Soltanto ora comprendo quanto contassi su Anny per salvarmi, in mezzo ai miei
più forti terrori, alle mie nausee. Il mio passato è morto. Il signor di
Rollebon è morto. Anny è tornata soltanto per togliermi ogni speranza. Sono
solo in questa strada bianca fiancheggiata da giardini.
Solo e
libero.
Ma questa
libertà assomiglia un poco alla morte.
Oggi la
mia vita finisce. Domani avrò lasciato questa città che si stende ai miei
piedi, e dove son vissuto per tanto tempo. Non sarà più che un nome, tozzo, borghese,
molto francese, un nome nella mia memoria, meno ricco di quello di Firenze o di
Bagdad. Verrà un’epoca in cui mi domanderò: ‘Ma infine, quando ero in quella
città, che cosa facevo tutto il giorno?’. E di questo sole, di questo
pomeriggio, non resterà niente, nemmeno un ricordo.
Tutta la
mia vita è dietro di me.
La vedo
tutt’intera, vedo la sua forma e i suoi lenti movimenti che m’hanno condotto
fin qui. C’è poco da dirne: è una partita perduta, ecco tutto. Son tre anni che
ho fatto il mio ingresso in città, solennemente. Avevo perduto la prima mano.
Ho voluto giocare la seconda ed ho perduto anche questa: ho perduto la
partita. E nel tempo stesso ho appreso che si perde sempre.
Ci son
solo i maiali che credono di vincere.
Adesso
farò come Anny, mi sopravviverò. Mangiare, dormire. Dormire, mangiare.

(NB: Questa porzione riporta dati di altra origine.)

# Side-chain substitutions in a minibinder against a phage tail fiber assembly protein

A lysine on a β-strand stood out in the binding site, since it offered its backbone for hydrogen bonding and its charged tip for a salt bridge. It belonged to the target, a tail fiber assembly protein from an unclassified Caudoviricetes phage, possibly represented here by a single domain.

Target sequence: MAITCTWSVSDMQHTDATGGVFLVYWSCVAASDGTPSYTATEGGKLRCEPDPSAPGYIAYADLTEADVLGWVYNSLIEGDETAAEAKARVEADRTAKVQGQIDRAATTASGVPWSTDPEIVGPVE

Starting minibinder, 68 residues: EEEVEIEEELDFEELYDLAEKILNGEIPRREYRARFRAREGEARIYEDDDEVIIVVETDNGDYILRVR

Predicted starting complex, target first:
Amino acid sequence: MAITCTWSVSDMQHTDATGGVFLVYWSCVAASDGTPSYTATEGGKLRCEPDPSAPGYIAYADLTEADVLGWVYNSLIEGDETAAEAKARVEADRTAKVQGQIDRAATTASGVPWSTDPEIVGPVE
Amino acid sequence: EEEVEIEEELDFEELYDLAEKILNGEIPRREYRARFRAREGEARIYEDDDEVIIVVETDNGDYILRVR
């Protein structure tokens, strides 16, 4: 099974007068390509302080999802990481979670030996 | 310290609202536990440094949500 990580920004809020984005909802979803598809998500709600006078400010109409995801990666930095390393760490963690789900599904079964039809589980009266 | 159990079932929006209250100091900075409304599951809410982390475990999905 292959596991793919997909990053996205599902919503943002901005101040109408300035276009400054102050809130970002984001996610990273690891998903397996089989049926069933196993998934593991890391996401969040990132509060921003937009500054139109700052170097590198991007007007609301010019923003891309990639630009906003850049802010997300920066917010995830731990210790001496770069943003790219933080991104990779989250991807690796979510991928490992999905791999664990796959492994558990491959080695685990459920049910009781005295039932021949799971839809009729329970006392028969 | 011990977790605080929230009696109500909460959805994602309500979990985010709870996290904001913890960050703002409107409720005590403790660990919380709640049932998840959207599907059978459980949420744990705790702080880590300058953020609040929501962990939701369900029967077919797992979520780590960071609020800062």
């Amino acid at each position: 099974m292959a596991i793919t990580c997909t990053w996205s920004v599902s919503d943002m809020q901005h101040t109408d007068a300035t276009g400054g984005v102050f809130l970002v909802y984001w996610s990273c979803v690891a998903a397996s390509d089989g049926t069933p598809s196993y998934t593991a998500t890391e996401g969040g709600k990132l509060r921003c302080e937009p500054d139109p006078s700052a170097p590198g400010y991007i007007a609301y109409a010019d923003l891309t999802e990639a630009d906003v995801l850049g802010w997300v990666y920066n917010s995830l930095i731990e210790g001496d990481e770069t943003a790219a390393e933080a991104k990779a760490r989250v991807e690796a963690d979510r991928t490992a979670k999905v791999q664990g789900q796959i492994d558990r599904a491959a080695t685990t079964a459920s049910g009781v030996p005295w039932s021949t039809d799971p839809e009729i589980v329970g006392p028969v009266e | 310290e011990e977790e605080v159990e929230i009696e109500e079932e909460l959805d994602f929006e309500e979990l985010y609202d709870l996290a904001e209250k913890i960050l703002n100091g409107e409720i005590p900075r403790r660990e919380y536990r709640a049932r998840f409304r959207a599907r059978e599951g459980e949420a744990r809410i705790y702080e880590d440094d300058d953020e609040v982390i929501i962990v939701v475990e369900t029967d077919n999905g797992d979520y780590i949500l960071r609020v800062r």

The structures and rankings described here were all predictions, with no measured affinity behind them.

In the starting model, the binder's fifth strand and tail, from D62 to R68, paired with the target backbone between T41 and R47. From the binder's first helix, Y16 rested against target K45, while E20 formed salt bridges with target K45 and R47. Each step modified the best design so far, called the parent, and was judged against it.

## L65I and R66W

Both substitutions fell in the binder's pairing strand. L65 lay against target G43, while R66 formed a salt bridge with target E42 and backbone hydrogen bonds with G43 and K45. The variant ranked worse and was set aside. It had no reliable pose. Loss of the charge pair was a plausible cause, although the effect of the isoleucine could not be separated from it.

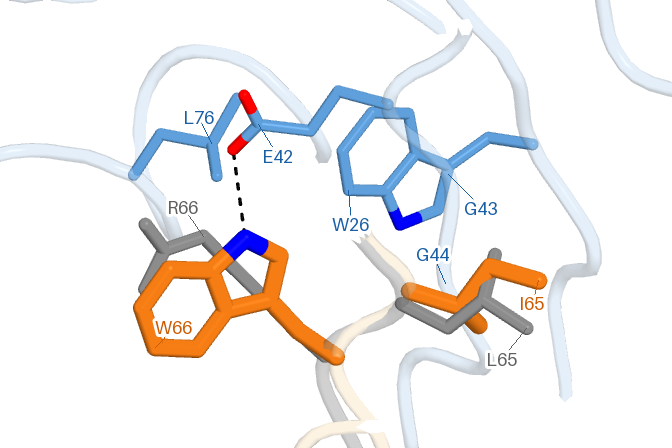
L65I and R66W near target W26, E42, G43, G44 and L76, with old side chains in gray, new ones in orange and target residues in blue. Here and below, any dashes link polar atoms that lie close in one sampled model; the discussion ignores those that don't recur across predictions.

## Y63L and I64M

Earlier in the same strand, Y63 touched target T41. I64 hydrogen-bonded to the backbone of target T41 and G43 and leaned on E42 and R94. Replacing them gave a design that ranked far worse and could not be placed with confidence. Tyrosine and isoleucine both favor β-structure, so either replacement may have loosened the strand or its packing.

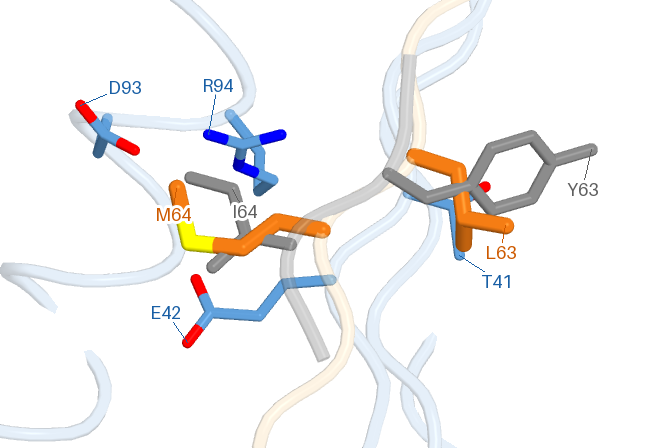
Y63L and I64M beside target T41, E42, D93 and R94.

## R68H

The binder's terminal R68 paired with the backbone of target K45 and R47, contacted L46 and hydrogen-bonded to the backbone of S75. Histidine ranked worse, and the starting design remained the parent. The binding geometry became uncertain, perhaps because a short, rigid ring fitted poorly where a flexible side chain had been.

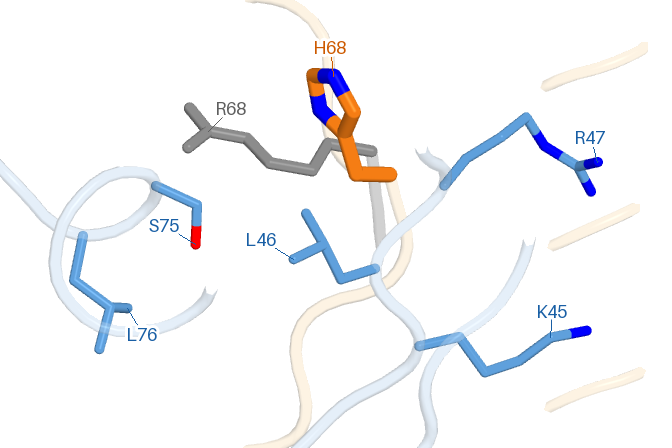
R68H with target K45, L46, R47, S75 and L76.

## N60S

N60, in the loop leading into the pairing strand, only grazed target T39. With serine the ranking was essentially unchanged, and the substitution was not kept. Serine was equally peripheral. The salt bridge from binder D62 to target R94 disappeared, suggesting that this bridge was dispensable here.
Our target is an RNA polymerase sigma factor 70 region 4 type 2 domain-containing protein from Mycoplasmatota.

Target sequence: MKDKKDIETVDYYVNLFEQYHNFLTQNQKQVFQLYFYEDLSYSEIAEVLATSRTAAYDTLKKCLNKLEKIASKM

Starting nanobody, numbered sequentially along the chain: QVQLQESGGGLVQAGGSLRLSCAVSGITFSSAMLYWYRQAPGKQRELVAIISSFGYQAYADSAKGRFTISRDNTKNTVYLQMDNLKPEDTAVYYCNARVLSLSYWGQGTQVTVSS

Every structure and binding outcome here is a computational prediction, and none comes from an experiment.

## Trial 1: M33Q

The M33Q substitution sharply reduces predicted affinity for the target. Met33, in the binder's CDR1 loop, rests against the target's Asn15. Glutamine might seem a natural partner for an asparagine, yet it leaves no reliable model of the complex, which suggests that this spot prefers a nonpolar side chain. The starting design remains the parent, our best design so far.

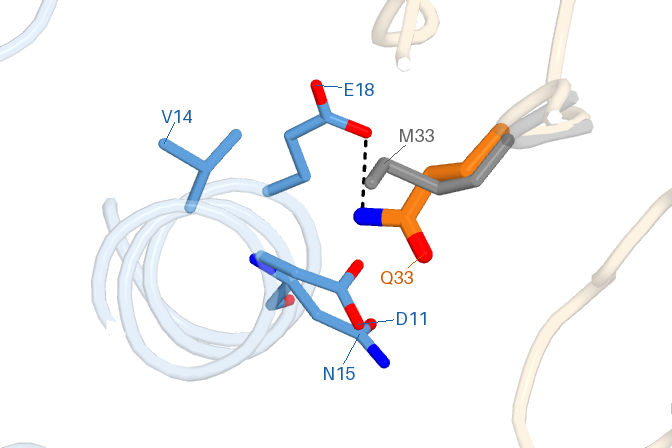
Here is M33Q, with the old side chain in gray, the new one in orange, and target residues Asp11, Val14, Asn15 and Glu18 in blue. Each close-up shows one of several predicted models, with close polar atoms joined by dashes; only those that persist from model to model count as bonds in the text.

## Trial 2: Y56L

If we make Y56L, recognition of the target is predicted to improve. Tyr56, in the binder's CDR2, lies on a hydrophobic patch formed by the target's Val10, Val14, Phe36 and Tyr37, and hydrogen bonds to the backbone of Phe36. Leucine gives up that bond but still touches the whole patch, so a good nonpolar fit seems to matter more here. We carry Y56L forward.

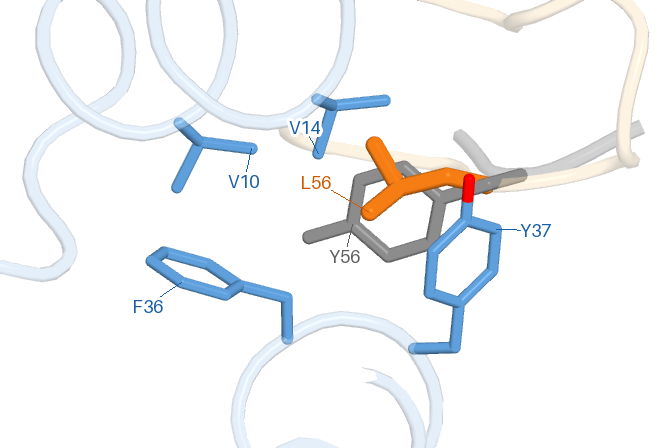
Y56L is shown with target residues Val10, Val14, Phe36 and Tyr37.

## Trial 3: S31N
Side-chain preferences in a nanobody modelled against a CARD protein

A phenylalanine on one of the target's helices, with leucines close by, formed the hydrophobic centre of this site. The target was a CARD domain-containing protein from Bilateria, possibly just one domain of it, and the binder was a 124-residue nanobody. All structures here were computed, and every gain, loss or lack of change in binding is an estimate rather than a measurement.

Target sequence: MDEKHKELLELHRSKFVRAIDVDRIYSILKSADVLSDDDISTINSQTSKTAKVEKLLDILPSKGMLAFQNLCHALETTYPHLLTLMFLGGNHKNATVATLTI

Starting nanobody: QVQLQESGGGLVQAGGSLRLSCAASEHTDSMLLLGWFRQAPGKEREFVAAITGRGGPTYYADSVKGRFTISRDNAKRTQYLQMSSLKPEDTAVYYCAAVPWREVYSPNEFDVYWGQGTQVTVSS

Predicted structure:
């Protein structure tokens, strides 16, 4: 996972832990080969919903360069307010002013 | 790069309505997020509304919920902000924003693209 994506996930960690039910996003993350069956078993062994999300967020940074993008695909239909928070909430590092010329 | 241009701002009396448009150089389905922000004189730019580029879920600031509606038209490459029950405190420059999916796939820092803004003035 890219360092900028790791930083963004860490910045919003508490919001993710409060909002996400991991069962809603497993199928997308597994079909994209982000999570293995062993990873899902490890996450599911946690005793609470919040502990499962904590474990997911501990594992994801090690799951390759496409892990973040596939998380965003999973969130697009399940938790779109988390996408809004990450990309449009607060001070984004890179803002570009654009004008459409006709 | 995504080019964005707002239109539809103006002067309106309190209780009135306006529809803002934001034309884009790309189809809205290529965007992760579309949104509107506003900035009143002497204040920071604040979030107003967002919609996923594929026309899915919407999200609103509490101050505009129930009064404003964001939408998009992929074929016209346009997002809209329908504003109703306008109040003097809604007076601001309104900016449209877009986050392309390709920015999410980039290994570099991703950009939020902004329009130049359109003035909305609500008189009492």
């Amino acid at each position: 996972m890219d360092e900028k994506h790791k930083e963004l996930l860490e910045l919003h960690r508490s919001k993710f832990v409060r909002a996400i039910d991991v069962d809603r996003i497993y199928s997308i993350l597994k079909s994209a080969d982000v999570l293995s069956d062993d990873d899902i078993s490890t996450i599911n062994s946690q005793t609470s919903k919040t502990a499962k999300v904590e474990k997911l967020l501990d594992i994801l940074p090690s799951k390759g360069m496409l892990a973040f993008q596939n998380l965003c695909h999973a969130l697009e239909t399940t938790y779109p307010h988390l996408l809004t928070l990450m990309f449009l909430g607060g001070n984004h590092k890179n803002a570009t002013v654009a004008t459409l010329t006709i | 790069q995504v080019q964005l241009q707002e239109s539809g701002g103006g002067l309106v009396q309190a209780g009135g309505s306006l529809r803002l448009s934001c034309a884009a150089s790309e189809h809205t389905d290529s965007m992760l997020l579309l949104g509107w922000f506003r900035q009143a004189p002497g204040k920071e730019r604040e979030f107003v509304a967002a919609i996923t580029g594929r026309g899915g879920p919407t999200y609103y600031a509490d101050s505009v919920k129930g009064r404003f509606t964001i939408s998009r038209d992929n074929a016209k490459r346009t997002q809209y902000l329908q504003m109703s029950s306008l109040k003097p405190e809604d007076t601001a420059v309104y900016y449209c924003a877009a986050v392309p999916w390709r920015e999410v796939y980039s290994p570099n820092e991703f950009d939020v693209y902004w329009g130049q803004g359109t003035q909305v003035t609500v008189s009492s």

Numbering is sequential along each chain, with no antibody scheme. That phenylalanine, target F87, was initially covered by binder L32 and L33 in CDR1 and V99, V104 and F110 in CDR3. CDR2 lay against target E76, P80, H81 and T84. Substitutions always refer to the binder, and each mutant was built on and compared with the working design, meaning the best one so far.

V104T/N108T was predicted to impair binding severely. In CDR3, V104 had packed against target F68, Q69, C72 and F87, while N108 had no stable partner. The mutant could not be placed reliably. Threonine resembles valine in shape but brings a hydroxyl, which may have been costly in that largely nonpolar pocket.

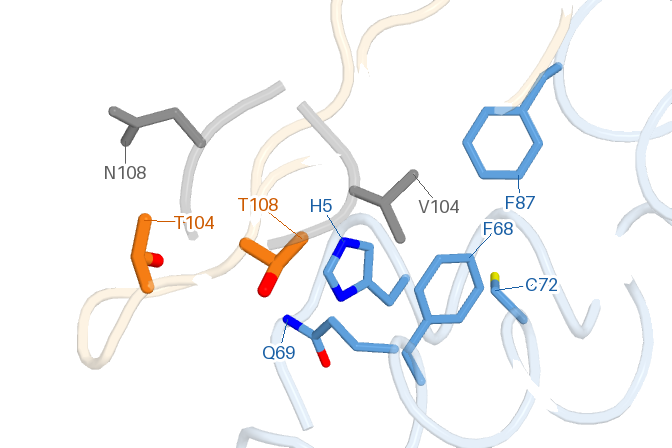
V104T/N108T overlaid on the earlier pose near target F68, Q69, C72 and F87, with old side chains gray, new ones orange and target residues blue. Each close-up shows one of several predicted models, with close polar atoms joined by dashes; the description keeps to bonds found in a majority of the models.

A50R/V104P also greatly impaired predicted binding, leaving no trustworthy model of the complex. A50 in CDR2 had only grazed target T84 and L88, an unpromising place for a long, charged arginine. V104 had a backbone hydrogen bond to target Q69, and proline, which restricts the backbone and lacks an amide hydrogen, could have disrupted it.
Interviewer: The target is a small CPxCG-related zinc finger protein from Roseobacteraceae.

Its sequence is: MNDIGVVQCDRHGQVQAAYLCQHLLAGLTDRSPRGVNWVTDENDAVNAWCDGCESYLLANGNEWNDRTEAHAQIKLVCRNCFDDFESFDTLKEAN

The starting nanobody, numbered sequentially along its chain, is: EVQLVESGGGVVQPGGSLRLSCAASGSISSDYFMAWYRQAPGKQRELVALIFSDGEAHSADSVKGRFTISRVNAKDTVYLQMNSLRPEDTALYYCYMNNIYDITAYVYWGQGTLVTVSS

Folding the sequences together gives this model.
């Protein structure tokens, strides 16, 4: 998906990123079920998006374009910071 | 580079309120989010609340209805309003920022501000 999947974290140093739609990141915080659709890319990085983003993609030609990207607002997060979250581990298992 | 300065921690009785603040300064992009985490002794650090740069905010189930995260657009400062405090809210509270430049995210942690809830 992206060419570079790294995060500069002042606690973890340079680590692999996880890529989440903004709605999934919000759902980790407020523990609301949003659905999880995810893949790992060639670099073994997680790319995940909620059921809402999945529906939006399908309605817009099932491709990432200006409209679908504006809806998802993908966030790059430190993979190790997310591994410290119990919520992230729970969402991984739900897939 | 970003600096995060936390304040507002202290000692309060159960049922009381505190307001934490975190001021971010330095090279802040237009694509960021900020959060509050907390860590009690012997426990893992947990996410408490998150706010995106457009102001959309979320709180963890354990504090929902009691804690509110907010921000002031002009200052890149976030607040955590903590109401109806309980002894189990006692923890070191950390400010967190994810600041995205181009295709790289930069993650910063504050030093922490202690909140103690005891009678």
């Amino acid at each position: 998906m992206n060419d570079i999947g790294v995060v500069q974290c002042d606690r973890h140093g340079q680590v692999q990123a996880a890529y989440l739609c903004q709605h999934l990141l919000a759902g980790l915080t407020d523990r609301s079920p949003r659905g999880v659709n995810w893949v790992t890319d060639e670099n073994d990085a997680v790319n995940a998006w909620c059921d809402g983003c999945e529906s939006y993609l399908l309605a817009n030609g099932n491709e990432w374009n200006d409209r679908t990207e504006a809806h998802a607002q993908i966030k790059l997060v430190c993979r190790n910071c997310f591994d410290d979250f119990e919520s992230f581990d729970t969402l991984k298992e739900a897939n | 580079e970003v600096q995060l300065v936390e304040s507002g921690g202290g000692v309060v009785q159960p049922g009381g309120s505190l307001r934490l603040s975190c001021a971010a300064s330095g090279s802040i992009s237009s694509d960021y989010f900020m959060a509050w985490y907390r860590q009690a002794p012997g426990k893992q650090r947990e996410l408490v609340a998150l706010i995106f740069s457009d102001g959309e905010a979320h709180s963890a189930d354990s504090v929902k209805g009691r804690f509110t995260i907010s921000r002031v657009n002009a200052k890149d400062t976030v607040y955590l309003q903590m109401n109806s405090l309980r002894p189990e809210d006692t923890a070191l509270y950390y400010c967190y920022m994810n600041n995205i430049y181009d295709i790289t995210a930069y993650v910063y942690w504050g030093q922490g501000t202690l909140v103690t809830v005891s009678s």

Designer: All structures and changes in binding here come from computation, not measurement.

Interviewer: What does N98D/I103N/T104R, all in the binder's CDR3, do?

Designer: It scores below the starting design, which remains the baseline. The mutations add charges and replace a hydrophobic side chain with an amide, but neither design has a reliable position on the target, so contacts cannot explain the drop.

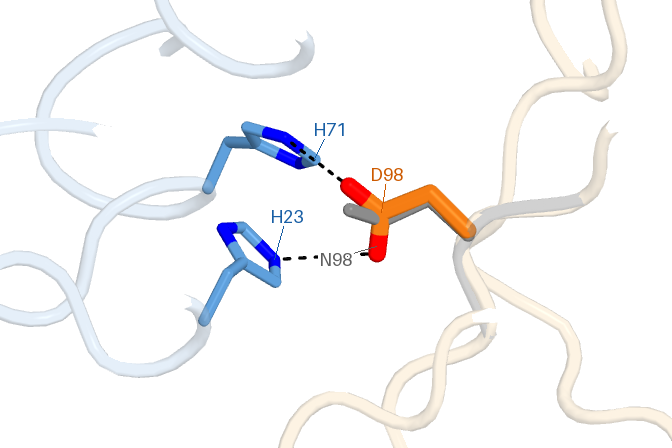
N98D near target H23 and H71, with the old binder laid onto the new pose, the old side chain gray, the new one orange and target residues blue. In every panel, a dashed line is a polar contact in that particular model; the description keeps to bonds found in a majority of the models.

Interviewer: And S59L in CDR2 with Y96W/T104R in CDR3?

Esistere, lentamente, dolcemente, come questi alberi, come una pozza d’acqua,
come il sedile rosso del tram.
La Nausea
mi lascia un breve respiro.
Ma so che
ritornerà: è il mio stato normale. Soltanto, oggi il mio corpo è troppo esausto
per sopportarla. Anche i malati hanno delle felici debolezze che gli tolgono
per qualche ora la coscienza del loro male. Mi annoio, ecco tutto. Ogni tanto
sbadiglio così forte che le lacrime mi scendono giù per le guance. È una noia
profonda, profonda, il profondo cuore dell’esistenza, la materia stessa di cui
son fatto. Non mi trascuro, tutt’altro: stamane ho fatto il bagno, mi son fatto
la barba. Soltanto, quando ripenso a tutti questi piccoli atti solleciti non
capisco come abbia potuto farli: son così vani. Sono le abitudini, senza
dubbio, che li hanno compiuti per me. Non sono morte, loro, continuano a darsi
da fare, a tessere pian piano, insidiosamente, le loro trame, mi lavano, mi
asciugano, mi vestono, come balie.
Che siano
state pure esse a condurmi su questa collina?
Non
ricordo più come ci son venuto.
Per la
scalinata Dautry, senza dubbio: che davvero abbia salito uno ad uno quei
centodieci gradini? Quello che forse è ancora più difficile immaginare è che
tra poco li ridiscenderò. Tuttavia lo so: tra un momento mi ritroverò al piede
del Poggio Verde, tra un momento, alzando la testa, potrò vedere accendersi in
lontananza le finestre di queste case che ora sono così vicine. In lontananza.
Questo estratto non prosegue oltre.